The line containing "Model: Every structure", plus every line that follows it to the end of the listing below, is what you transcribe exactly; omit all pictures.

------------------------

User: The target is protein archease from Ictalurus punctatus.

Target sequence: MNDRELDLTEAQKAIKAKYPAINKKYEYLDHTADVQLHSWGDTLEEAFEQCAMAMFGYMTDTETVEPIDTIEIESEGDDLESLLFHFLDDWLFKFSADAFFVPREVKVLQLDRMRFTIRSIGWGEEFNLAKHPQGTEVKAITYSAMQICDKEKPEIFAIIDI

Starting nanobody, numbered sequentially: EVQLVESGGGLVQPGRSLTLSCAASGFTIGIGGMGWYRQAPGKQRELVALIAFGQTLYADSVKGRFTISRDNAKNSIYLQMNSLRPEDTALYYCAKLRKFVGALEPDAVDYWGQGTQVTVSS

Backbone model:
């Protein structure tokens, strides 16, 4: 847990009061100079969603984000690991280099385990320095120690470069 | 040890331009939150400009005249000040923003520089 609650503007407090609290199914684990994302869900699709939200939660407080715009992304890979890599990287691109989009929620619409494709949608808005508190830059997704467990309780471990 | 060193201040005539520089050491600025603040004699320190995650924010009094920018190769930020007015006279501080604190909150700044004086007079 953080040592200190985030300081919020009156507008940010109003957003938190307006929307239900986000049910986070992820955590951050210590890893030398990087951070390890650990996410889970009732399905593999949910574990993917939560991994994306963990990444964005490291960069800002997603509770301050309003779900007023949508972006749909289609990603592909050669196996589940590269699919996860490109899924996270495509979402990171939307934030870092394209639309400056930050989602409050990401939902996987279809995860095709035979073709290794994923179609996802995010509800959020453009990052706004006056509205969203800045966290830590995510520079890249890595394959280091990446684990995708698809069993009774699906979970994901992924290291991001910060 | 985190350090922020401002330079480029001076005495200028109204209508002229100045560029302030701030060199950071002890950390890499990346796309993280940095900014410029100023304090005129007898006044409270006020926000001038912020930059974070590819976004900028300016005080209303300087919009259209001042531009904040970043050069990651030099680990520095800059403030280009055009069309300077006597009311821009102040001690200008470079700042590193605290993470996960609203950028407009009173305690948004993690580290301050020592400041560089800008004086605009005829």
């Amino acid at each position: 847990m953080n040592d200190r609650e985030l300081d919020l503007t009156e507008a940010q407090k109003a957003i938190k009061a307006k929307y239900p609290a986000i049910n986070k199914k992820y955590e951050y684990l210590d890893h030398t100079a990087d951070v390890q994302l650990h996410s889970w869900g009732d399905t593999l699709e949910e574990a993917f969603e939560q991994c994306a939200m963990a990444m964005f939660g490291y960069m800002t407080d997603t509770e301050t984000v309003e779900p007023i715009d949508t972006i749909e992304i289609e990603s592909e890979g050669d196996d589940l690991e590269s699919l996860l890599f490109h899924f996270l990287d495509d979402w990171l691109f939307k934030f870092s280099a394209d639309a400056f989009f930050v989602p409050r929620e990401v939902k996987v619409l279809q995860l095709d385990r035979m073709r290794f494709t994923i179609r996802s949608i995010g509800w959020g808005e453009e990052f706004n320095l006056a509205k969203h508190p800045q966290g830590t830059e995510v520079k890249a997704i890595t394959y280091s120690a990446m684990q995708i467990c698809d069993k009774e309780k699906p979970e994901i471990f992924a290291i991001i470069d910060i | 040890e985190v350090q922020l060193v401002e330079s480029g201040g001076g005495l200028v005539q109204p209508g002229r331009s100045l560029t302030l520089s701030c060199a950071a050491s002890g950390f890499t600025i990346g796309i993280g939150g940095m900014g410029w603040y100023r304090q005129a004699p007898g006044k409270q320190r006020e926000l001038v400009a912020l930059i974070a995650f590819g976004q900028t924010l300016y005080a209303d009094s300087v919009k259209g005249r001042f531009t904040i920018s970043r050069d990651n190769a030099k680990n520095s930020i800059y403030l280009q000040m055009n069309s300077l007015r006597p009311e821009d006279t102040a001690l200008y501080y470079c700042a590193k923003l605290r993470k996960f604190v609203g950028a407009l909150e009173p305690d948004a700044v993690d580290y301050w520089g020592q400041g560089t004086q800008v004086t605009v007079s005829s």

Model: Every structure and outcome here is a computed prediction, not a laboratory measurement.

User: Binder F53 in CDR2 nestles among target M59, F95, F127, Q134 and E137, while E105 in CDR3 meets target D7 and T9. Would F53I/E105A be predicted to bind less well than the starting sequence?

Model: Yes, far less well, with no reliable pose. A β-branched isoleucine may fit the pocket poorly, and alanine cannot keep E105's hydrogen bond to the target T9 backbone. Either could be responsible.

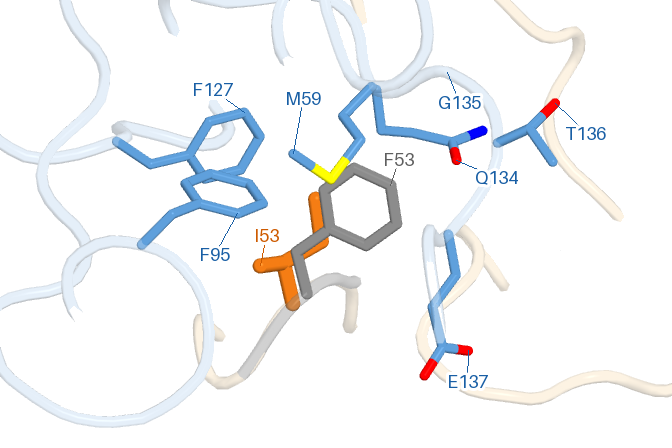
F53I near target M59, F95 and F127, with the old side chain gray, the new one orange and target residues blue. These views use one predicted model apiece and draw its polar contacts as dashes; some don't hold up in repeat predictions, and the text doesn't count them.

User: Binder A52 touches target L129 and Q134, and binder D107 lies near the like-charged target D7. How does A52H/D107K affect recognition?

------------------------

◆ **Reply to the exercise**
Model: Every structure and outcome here is a computed prediction, not a laboratory measurement.

User: Binder F53 in CDR2 nestles among target M59, F95, F127, Q134 and E137, while E105 in CDR3 meets target D7 and T9. Would F53I/E105A be predicted to bind less well than the starting sequence?

Model: Yes, far less well, with no reliable pose. A β-branched isoleucine may fit the pocket poorly, and alanine cannot keep E105's hydrogen bond to the target T9 backbone. Either could be responsible.

F53I near target M59, F95 and F127, with the old side chain gray, the new one orange and target residues blue. These views use one predicted model apiece and draw its polar contacts as dashes; some don't hold up in repeat predictions, and the text doesn't count them.

User: Binder A52 touches target L129 and Q134, and binder D107 lies near the like-charged target D7. How does A52H/D107K affect recognition?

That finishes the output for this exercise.